» **Exercise directions**
Copy every entry below verbatim, except for images.

» **Data under study**
Segment Open
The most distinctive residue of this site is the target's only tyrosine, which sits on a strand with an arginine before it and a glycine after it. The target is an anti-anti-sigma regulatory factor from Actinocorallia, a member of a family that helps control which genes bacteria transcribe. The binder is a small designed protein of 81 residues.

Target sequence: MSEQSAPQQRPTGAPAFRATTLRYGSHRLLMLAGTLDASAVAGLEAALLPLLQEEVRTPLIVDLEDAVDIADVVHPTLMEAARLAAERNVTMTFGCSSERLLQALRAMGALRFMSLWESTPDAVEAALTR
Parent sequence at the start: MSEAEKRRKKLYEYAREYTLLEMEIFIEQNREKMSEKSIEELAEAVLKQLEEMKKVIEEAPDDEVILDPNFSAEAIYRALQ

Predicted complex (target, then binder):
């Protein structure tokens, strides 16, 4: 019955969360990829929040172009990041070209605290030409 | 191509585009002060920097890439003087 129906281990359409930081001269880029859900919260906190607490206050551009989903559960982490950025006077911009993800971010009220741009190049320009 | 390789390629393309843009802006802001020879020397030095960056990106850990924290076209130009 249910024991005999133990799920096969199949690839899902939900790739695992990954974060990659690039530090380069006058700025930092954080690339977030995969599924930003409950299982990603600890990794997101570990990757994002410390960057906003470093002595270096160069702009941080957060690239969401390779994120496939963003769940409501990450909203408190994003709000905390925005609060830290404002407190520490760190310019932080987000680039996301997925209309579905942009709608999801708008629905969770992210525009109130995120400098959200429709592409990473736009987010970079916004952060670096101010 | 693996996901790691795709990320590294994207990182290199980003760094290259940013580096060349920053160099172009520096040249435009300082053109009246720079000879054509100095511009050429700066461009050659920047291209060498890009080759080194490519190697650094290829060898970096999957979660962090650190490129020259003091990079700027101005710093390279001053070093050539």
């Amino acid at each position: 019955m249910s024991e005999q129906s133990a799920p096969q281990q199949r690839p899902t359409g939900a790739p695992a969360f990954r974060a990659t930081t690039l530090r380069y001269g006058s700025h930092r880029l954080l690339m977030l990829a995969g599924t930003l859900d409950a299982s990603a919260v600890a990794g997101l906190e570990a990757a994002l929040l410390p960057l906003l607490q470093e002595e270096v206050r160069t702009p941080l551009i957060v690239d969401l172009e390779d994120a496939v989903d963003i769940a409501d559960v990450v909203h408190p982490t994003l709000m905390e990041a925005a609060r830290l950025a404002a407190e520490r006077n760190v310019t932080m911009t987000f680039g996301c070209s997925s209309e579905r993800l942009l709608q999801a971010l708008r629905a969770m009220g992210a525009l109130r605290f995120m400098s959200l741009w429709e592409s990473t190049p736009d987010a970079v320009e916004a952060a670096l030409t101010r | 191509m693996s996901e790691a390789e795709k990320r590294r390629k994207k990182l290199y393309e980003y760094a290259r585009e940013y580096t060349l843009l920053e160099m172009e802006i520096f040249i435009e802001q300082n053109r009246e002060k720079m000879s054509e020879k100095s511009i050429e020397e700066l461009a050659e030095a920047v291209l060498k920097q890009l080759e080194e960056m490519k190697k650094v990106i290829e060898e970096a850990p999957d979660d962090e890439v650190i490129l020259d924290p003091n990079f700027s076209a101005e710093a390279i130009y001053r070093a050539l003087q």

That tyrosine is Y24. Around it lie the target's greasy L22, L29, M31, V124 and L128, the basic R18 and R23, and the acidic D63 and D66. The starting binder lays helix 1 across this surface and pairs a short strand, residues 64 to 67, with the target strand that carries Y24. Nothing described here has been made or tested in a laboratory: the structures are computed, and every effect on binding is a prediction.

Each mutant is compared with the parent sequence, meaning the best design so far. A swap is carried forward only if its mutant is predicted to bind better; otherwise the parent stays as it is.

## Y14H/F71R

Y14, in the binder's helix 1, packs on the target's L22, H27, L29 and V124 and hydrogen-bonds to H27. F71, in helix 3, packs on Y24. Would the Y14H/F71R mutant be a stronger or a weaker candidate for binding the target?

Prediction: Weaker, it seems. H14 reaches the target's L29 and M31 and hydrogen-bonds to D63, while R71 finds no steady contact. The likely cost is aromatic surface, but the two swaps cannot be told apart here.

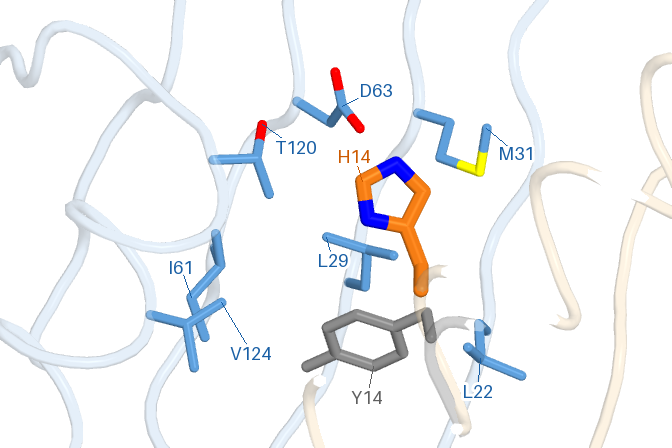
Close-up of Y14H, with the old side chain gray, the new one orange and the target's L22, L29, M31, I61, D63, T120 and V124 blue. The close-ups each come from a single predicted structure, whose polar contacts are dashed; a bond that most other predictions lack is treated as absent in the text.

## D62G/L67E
Segment Closed
» **Written answer**
The most distinctive residue of this site is the target's only tyrosine, which sits on a strand with an arginine before it and a glycine after it. The target is an anti-anti-sigma regulatory factor from Actinocorallia, a member of a family that helps control which genes bacteria transcribe. The binder is a small designed protein of 81 residues.

Target sequence: MSEQSAPQQRPTGAPAFRATTLRYGSHRLLMLAGTLDASAVAGLEAALLPLLQEEVRTPLIVDLEDAVDIADVVHPTLMEAARLAAERNVTMTFGCSSERLLQALRAMGALRFMSLWESTPDAVEAALTR
Parent sequence at the start: MSEAEKRRKKLYEYAREYTLLEMEIFIEQNREKMSEKSIEELAEAVLKQLEEMKKVIEEAPDDEVILDPNFSAEAIYRALQ

Predicted complex (target, then binder):
């Protein structure tokens, strides 16, 4: 019955969360990829929040172009990041070209605290030409 | 191509585009002060920097890439003087 129906281990359409930081001269880029859900919260906190607490206050551009989903559960982490950025006077911009993800971010009220741009190049320009 | 390789390629393309843009802006802001020879020397030095960056990106850990924290076209130009 249910024991005999133990799920096969199949690839899902939900790739695992990954974060990659690039530090380069006058700025930092954080690339977030995969599924930003409950299982990603600890990794997101570990990757994002410390960057906003470093002595270096160069702009941080957060690239969401390779994120496939963003769940409501990450909203408190994003709000905390925005609060830290404002407190520490760190310019932080987000680039996301997925209309579905942009709608999801708008629905969770992210525009109130995120400098959200429709592409990473736009987010970079916004952060670096101010 | 693996996901790691795709990320590294994207990182290199980003760094290259940013580096060349920053160099172009520096040249435009300082053109009246720079000879054509100095511009050429700066461009050659920047291209060498890009080759080194490519190697650094290829060898970096999957979660962090650190490129020259003091990079700027101005710093390279001053070093050539």
């Amino acid at each position: 019955m249910s024991e005999q129906s133990a799920p096969q281990q199949r690839p899902t359409g939900a790739p695992a969360f990954r974060a990659t930081t690039l530090r380069y001269g006058s700025h930092r880029l954080l690339m977030l990829a995969g599924t930003l859900d409950a299982s990603a919260v600890a990794g997101l906190e570990a990757a994002l929040l410390p960057l906003l607490q470093e002595e270096v206050r160069t702009p941080l551009i957060v690239d969401l172009e390779d994120a496939v989903d963003i769940a409501d559960v990450v909203h408190p982490t994003l709000m905390e990041a925005a609060r830290l950025a404002a407190e520490r006077n760190v310019t932080m911009t987000f680039g996301c070209s997925s209309e579905r993800l942009l709608q999801a971010l708008r629905a969770m009220g992210a525009l109130r605290f995120m400098s959200l741009w429709e592409s990473t190049p736009d987010a970079v320009e916004a952060a670096l030409t101010r | 191509m693996s996901e790691a390789e795709k990320r590294r390629k994207k990182l290199y393309e980003y760094a290259r585009e940013y580096t060349l843009l920053e160099m172009e802006i520096f040249i435009e802001q300082n053109r009246e002060k720079m000879s054509e020879k100095s511009i050429e020397e700066l461009a050659e030095a920047v291209l060498k920097q890009l080759e080194e960056m490519k190697k650094v990106i290829e060898e970096a850990p999957d979660d962090e890439v650190i490129l020259d924290p003091n990079f700027s076209a101005e710093a390279i130009y001053r070093a050539l003087q």

That tyrosine is Y24. Around it lie the target's greasy L22, L29, M31, V124 and L128, the basic R18 and R23, and the acidic D63 and D66. The starting binder lays helix 1 across this surface and pairs a short strand, residues 64 to 67, with the target strand that carries Y24. Nothing described here has been made or tested in a laboratory: the structures are computed, and every effect on binding is a prediction.

Each mutant is compared with the parent sequence, meaning the best design so far. A swap is carried forward only if its mutant is predicted to bind better; otherwise the parent stays as it is.

## Y14H/F71R

Y14, in the binder's helix 1, packs on the target's L22, H27, L29 and V124 and hydrogen-bonds to H27. F71, in helix 3, packs on Y24. Would the Y14H/F71R mutant be a stronger or a weaker candidate for binding the target?

Prediction: Weaker, it seems. H14 reaches the target's L29 and M31 and hydrogen-bonds to D63, while R71 finds no steady contact. The likely cost is aromatic surface, but the two swaps cannot be told apart here.

Close-up of Y14H, with the old side chain gray, the new one orange and the target's L22, L29, M31, I61, D63, T120 and V124 blue. The close-ups each come from a single predicted structure, whose polar contacts are dashed; a bond that most other predictions lack is treated as absent in the text.

## D62G/L67E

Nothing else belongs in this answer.